Recentemente, a modelo internacional, empresária e apresentadora Ana Hickmann foi vítima de violência doméstica e conforme os noticiários, ela prestou queixa contra o marido. A denúncia envolveu agressão física, verbal e ameaças. É chocante, não é? Mas por que isso nos choca tanto? No Brasil, segundo a pesquisa Visível e Invisível – a Vitimização de Mulheres no Brasil (2022), que foi realizada pelo Fórum Brasileiro de Segurança Pública/Datafolha, revela que 35 mulheres sofrem por minuto algum tipo de violência em nosso país. Mas, dessa vez, foi com uma artista conhecida nacionalmente como Ana Hickmann: linda, loira, magra, influente e rica. A mim, apesar de ser assistente social e por isso já ter atendido diversas situações como essa, envolvendo mulheres de diferentes classes sociais, me impressionou não as diferenças, mas as semelhanças: Ana Hickmann tem 42 anos, eu também; é mãe, eu também; se casou em 1998 aos dezesseis anos, eu com o meu primeiro esposo também; foi vítima de violência deste marido, e eu também.

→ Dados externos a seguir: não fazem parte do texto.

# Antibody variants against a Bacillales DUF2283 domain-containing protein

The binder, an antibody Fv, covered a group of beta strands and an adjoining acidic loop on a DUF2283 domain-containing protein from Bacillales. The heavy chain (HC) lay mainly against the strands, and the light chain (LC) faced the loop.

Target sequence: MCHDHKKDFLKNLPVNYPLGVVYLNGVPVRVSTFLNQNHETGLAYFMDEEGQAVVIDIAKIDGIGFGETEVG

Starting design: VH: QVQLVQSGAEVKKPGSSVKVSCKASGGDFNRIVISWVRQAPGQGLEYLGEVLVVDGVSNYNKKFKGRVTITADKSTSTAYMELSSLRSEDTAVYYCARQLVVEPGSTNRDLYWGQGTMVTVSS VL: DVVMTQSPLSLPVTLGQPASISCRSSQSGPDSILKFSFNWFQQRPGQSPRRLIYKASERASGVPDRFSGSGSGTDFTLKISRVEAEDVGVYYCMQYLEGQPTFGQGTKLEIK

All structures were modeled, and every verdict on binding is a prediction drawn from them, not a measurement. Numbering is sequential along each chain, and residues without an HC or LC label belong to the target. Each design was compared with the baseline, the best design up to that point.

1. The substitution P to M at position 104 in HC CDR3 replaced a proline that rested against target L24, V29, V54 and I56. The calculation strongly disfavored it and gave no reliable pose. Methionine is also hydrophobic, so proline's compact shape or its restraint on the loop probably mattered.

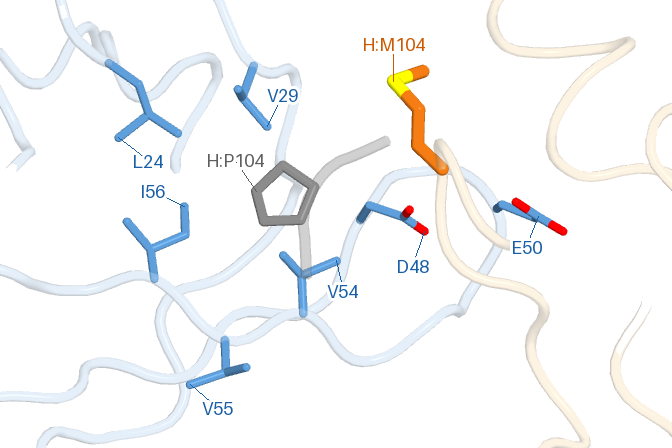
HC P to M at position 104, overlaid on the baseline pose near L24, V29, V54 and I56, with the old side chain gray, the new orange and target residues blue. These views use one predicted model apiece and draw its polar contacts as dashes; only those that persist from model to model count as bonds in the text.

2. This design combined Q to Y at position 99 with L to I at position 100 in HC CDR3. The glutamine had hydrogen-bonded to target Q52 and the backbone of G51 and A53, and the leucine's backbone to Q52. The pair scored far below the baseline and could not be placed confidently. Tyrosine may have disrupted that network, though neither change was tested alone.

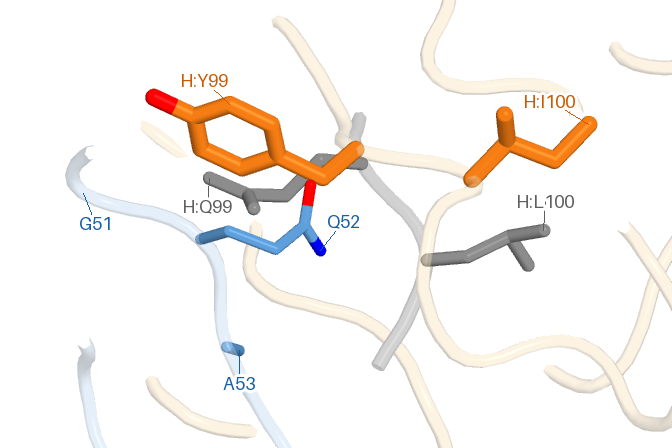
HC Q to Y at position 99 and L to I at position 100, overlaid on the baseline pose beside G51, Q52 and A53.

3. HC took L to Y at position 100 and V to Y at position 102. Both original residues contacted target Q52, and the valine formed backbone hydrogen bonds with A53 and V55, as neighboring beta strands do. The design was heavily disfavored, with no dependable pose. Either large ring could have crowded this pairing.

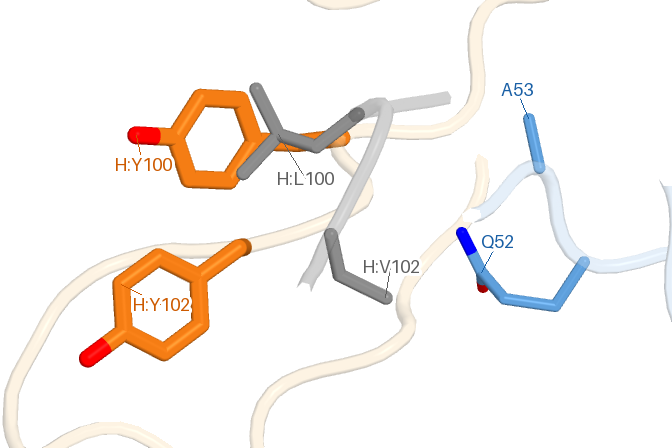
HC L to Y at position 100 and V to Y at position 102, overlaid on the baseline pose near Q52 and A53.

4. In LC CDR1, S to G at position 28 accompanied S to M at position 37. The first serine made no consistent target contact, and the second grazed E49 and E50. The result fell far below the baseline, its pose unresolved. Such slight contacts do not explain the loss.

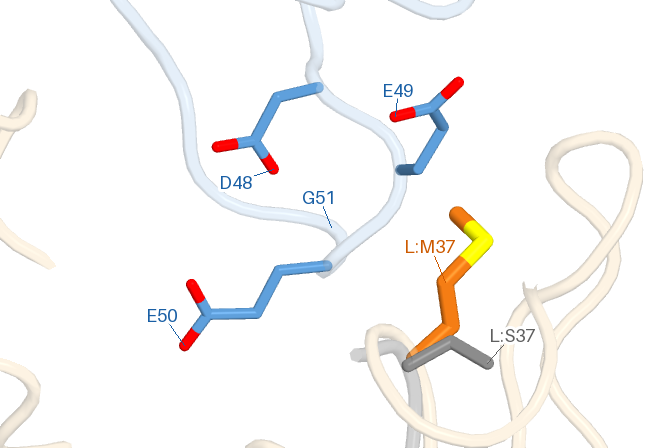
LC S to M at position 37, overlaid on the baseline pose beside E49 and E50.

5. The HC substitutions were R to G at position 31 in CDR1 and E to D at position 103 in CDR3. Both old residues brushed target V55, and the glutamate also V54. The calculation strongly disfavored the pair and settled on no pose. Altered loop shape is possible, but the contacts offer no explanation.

Neste sentido, o que causa o choque da nação, principalmente das mulheres, talvez venha deste paradoxo – ao mesmo tempo que ela é tão diferente de nós – vivendo no topo da cadeia alimentar capitalista, no auge do seu privilégio, possa ser e passar pelas mesmas coisas que a dona Maria, que a minha tia, que a minha amiga ou eu já passamos. Cabe a pergunta “o que leva um homem a fazer isso com a mulher que dizia amar, que construiu família, inclusive sendo ela a principal fonte do patrimônio do casal”?
Vivemos em uma sociedade machista e profundamente misógina. O que para muitos seria motivo de gratidão, pode ser justamente o motivo que leva um homem a tornar-se violento, ou seja, a ascensão social da mulher e não a sua própria. “Claro que não, são novos tempos!”, você pode dizer. Sim, estamos construindo novos tempos, porém Ana e seu esposo, assim como eu e meu primeiro marido, fomos criados no século passado, onde a masculinidade do homem tem como base a virilidade e o ato de prover, enquanto a função da mulher no ato de se submeter, “moldar” o relacionamento, aguardando pacientemente que o abusador passe de fera a príncipe. Mas isso não acontece. Isso nunca acontece!
Mas há esperança no fim do túnel. Não podemos mudar a nossa geração, infelizmente, mas podemos trabalhar pela redução de danos. Um exemplo é a campanha “Brasil sem Misoginia”, lançada no mês passado, com o objetivo de mobilizar diversos setores da sociedade para o combate ao ódio, à discriminação e à violência contra a mulher, principalmente nas redes sociais, envolvendo diversos setores da sociedade.
A misoginia (ódio, repulsa contra mulheres) é um fator propulsor de todas as formas de violência contra a mulher. “Os feminicídios não se resumem ao ato de matar, de tirar a vida de uma mulher. Eles começam antes. Eles começam com as piadas, com as brincadeiras, com maus-tratos, com a violência psicológica e moral”, disse a ministra da mulher Cida Gonçalves na cerimônia de lançamento do programa. “Piadas” e “brincadeiras” essas que, como vimos, a apresentadora sofria constantemente, até evoluir para a agressão física. Assim como já aconteceu com alguma parente sua, amiga, ou com você.
Por isso a importância de campanhas como essa. Não podemos tolerar, perdoar ou ignorar os sinais como a minha geração, da minha mãe e avó faziam. É de extrema importância que as novas mulheres já cresçam nessa nova perspectiva, em uma nova cultura: em que tanto as ações abusivas, como as atitudes condescendestes não podem ser toleradas.
Relly Amaral Ribeiro é graduada em Serviço Social com especialização em Metodologia do Ensino Superior e mestre em Serviço Social e Políticas Sociais. Tutora dos cursos de pós-graduação em Serviço Social do Centro Universitário Internacional Uninter.